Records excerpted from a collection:
== Segment start ==
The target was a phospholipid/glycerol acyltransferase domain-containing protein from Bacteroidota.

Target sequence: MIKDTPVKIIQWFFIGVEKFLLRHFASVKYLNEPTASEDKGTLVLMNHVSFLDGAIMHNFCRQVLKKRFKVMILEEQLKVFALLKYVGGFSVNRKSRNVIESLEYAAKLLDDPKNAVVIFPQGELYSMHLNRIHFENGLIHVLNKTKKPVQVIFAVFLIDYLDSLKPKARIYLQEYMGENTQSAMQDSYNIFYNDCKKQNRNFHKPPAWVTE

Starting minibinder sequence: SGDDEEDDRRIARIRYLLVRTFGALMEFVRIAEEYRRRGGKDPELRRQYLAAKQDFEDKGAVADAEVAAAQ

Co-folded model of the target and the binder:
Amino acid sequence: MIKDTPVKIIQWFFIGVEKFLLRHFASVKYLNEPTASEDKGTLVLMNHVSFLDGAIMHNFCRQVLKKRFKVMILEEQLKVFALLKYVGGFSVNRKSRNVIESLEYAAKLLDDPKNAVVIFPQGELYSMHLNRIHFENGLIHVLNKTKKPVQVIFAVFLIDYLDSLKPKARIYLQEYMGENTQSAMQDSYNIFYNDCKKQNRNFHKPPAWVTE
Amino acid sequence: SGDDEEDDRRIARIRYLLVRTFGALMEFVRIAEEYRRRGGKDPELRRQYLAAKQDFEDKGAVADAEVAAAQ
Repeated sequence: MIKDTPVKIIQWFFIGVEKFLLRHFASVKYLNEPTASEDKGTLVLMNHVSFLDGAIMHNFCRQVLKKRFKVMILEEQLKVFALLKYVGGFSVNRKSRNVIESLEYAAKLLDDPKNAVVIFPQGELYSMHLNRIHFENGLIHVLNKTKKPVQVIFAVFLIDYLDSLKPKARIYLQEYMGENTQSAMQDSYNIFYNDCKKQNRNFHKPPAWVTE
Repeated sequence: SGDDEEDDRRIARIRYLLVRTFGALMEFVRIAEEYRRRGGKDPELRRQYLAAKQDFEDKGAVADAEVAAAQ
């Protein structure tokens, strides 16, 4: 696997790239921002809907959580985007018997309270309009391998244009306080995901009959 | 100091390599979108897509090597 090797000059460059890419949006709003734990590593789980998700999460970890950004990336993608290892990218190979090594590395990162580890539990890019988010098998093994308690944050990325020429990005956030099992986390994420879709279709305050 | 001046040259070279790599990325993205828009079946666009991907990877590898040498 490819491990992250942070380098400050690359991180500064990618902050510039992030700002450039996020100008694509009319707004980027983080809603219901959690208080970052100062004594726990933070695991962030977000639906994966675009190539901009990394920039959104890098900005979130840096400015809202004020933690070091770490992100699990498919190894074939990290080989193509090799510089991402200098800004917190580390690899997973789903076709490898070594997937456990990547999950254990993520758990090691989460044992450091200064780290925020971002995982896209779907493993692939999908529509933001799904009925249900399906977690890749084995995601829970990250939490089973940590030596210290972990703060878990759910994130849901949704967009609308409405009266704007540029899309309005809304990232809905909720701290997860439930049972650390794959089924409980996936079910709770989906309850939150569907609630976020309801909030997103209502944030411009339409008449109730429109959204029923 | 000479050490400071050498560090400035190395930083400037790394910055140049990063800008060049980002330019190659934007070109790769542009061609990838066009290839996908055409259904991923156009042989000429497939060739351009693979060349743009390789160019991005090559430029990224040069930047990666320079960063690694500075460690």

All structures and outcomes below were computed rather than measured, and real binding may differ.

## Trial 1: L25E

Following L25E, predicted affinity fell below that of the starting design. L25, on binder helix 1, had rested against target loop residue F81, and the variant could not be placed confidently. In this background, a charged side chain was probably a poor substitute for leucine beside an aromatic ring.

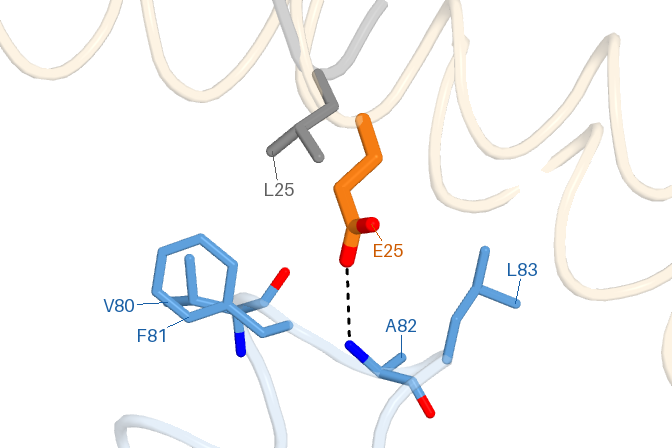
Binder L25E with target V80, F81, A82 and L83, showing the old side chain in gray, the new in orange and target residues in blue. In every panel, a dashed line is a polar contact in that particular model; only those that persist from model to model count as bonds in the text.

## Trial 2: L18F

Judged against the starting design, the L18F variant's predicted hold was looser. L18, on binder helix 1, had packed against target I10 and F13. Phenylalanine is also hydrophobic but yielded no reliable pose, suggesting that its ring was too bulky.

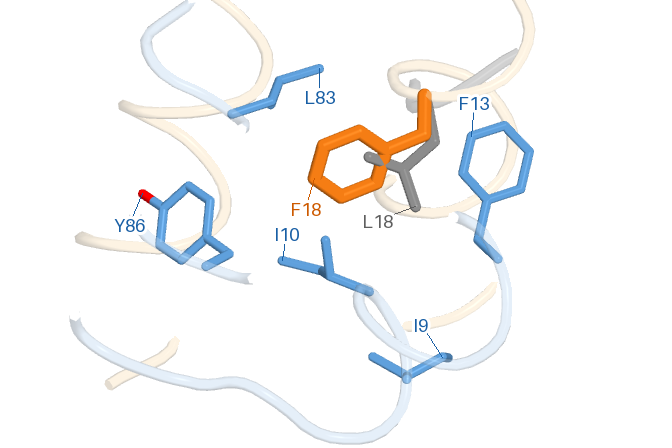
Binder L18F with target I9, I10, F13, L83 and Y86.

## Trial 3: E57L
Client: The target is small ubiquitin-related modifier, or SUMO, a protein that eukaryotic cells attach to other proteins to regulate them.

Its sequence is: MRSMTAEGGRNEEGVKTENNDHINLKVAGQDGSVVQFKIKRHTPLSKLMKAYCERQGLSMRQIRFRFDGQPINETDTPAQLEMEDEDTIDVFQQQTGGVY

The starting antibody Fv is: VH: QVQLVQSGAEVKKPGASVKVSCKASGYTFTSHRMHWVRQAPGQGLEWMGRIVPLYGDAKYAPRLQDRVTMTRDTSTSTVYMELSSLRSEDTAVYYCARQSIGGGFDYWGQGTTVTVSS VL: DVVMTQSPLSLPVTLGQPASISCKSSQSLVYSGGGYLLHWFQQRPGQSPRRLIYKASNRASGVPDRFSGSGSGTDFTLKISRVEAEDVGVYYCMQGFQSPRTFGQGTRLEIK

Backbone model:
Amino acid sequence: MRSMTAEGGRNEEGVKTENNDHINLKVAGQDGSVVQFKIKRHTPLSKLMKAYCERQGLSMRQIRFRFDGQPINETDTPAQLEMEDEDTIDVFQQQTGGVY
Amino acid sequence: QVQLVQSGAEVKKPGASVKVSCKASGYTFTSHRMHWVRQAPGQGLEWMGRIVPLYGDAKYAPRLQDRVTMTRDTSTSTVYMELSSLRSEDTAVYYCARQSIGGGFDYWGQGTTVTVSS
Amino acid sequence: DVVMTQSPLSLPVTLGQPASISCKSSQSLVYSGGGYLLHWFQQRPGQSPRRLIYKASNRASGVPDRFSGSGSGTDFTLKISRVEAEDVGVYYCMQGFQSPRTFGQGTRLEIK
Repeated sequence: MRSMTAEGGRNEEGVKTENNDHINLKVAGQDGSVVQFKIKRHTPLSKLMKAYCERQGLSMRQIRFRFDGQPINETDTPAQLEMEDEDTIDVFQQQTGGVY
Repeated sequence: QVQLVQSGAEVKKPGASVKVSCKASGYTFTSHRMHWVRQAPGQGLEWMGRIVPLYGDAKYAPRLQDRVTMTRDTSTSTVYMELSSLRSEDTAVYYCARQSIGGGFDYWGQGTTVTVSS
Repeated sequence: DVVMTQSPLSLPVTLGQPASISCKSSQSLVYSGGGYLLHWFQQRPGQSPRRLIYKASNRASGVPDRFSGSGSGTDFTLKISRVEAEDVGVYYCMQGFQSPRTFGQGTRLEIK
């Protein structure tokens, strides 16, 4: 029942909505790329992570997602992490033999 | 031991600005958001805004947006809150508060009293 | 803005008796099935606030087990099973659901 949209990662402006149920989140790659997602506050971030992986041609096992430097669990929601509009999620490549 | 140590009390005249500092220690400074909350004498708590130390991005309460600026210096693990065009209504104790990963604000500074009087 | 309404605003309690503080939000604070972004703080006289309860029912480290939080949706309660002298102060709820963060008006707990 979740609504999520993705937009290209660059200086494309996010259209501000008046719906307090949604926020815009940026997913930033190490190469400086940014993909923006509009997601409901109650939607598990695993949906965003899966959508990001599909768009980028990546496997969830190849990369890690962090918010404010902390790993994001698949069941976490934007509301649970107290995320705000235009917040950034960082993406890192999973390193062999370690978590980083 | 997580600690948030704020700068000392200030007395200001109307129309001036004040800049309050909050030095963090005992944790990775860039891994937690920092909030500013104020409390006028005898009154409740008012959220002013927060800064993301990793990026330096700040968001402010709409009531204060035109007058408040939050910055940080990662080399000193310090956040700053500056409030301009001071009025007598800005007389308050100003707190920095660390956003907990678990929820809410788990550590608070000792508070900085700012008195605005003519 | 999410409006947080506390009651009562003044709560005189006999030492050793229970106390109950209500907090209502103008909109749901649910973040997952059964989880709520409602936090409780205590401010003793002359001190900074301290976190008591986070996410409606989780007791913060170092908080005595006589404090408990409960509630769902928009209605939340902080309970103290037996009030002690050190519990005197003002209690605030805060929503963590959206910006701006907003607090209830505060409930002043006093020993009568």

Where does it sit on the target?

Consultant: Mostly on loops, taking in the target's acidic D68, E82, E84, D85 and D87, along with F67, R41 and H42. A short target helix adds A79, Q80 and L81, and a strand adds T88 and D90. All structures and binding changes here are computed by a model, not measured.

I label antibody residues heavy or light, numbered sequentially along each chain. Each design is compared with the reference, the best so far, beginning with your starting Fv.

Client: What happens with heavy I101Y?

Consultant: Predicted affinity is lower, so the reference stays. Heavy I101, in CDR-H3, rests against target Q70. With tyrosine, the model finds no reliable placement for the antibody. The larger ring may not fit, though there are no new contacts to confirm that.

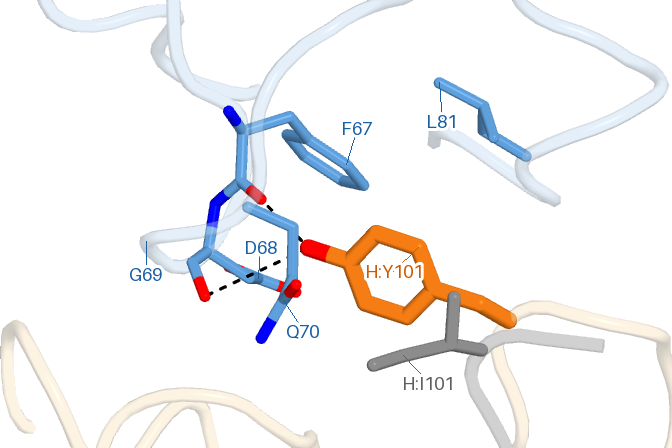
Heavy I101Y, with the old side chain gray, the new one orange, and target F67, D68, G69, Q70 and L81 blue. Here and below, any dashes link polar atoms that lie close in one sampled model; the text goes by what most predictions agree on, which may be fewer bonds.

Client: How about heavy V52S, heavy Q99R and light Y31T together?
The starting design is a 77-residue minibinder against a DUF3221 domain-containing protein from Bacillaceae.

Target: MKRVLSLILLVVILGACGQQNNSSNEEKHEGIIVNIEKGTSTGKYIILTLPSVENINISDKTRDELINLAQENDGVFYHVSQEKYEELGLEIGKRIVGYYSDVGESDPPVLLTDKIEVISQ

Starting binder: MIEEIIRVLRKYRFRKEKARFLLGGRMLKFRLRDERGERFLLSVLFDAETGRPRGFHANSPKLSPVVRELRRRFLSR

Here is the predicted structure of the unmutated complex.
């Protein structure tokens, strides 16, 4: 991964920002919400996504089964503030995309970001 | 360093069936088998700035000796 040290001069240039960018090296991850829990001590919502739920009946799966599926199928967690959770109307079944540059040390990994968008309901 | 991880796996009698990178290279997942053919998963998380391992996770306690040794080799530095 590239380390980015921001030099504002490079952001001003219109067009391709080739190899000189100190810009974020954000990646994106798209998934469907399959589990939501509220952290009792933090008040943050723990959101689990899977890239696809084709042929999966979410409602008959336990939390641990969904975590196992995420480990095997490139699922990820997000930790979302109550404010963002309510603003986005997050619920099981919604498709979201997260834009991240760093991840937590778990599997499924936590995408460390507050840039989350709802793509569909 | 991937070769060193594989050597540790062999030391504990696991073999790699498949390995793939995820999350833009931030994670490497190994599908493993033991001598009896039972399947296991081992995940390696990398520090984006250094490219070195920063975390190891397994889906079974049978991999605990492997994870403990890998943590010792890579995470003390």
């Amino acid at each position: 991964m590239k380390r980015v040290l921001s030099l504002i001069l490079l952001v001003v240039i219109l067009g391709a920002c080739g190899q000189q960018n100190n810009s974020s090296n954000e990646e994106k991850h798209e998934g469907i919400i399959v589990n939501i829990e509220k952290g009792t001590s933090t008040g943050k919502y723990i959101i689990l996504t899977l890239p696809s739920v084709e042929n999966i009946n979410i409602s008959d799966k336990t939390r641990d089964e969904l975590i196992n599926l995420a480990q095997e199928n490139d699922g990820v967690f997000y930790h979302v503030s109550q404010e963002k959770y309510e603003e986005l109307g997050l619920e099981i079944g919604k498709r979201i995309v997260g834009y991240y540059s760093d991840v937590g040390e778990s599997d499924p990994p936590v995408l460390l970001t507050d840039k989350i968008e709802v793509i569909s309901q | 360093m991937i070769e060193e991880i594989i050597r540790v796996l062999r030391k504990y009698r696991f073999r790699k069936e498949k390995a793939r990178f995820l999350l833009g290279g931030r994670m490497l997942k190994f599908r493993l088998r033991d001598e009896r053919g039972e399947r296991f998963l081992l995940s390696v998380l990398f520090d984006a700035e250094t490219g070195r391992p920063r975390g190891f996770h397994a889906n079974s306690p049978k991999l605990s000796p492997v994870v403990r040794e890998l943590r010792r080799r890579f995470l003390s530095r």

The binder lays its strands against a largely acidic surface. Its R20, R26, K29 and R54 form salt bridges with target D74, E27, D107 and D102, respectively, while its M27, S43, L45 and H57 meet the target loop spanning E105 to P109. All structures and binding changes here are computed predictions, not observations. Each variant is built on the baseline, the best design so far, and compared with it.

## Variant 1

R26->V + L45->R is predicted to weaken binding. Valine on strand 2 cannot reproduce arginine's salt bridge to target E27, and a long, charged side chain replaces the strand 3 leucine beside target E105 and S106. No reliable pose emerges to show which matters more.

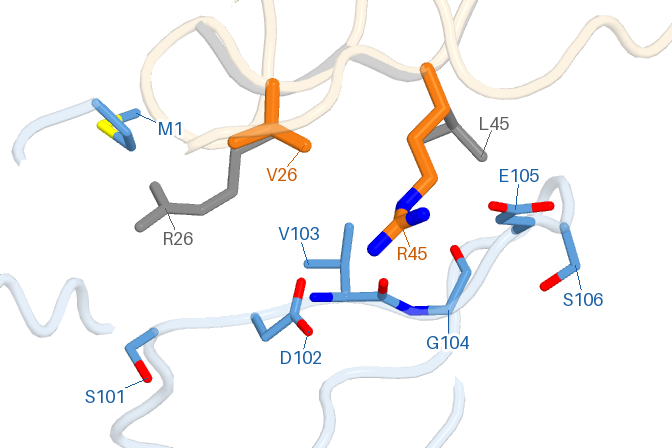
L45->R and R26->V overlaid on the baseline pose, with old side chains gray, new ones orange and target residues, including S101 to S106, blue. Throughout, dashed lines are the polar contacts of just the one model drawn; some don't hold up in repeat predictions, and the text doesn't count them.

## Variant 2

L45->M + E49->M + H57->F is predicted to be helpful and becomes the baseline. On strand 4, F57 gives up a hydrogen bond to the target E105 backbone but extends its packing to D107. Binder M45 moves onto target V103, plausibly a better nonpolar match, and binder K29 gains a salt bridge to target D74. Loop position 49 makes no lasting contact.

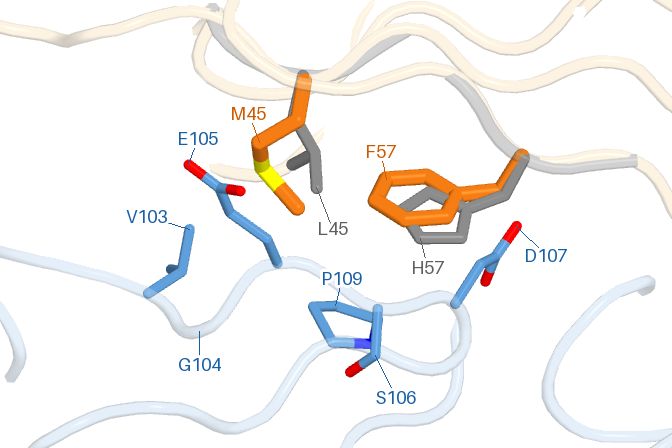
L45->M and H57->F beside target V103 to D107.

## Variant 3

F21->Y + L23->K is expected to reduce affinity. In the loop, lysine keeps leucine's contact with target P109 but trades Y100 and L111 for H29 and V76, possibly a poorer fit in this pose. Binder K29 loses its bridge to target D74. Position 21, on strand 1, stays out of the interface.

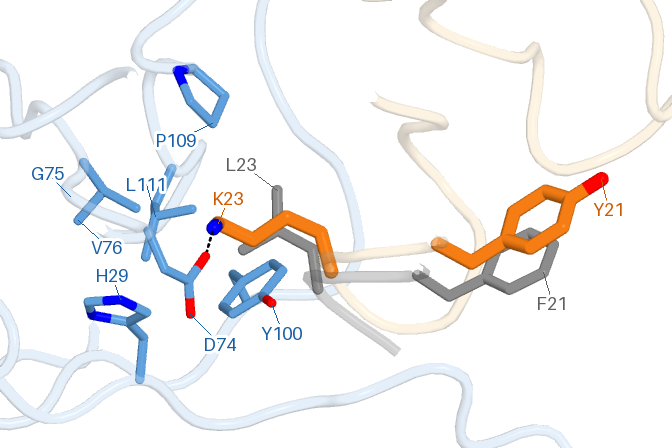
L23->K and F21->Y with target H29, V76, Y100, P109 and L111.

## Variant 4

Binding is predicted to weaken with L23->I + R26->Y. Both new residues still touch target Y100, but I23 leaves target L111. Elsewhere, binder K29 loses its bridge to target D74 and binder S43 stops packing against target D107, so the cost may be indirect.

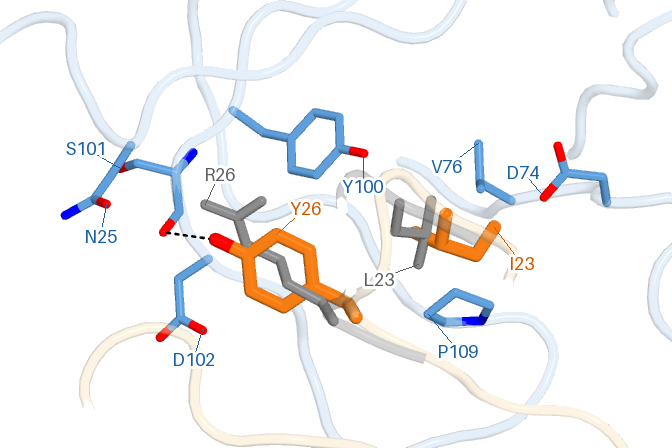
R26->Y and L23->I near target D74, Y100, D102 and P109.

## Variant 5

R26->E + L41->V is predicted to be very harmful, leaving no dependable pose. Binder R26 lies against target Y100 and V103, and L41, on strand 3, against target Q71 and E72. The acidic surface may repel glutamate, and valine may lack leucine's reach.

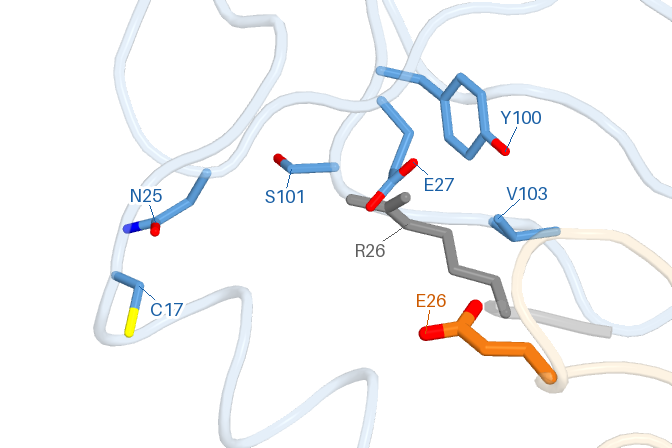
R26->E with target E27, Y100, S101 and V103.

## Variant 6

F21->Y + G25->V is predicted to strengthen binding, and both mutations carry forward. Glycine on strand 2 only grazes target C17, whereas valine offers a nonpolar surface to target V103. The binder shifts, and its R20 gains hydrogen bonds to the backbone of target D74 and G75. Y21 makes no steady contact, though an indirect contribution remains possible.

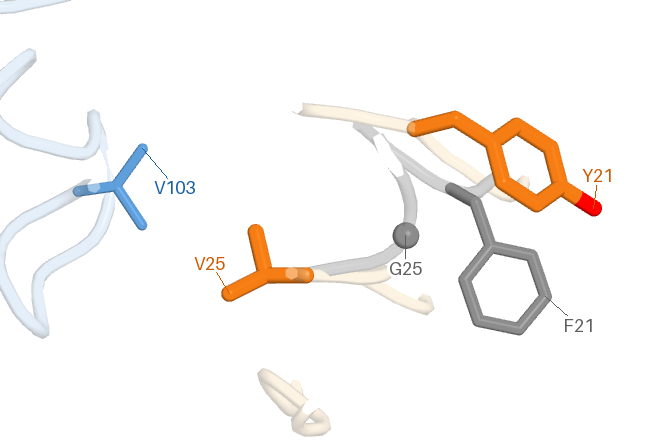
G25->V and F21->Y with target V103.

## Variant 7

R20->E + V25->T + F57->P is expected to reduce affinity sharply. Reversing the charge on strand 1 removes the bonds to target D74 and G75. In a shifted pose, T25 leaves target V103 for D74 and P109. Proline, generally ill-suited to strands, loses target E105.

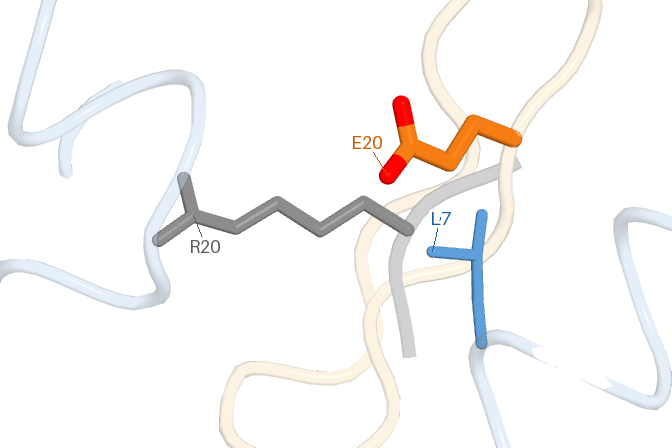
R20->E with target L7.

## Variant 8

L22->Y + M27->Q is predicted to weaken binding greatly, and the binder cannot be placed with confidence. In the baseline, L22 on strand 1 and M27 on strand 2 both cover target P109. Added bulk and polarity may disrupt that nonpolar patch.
== Segment end ==
Problem:
Reproduce the entries exactly, starting at their first line and stopping after the line with "Co-folded model of".

Output of the task:
The target was a phospholipid/glycerol acyltransferase domain-containing protein from Bacteroidota.

Target sequence: MIKDTPVKIIQWFFIGVEKFLLRHFASVKYLNEPTASEDKGTLVLMNHVSFLDGAIMHNFCRQVLKKRFKVMILEEQLKVFALLKYVGGFSVNRKSRNVIESLEYAAKLLDDPKNAVVIFPQGELYSMHLNRIHFENGLIHVLNKTKKPVQVIFAVFLIDYLDSLKPKARIYLQEYMGENTQSAMQDSYNIFYNDCKKQNRNFHKPPAWVTE

Starting minibinder sequence: SGDDEEDDRRIARIRYLLVRTFGALMEFVRIAEEYRRRGGKDPELRRQYLAAKQDFEDKGAVADAEVAAAQ

Co-folded model of the target and the binder:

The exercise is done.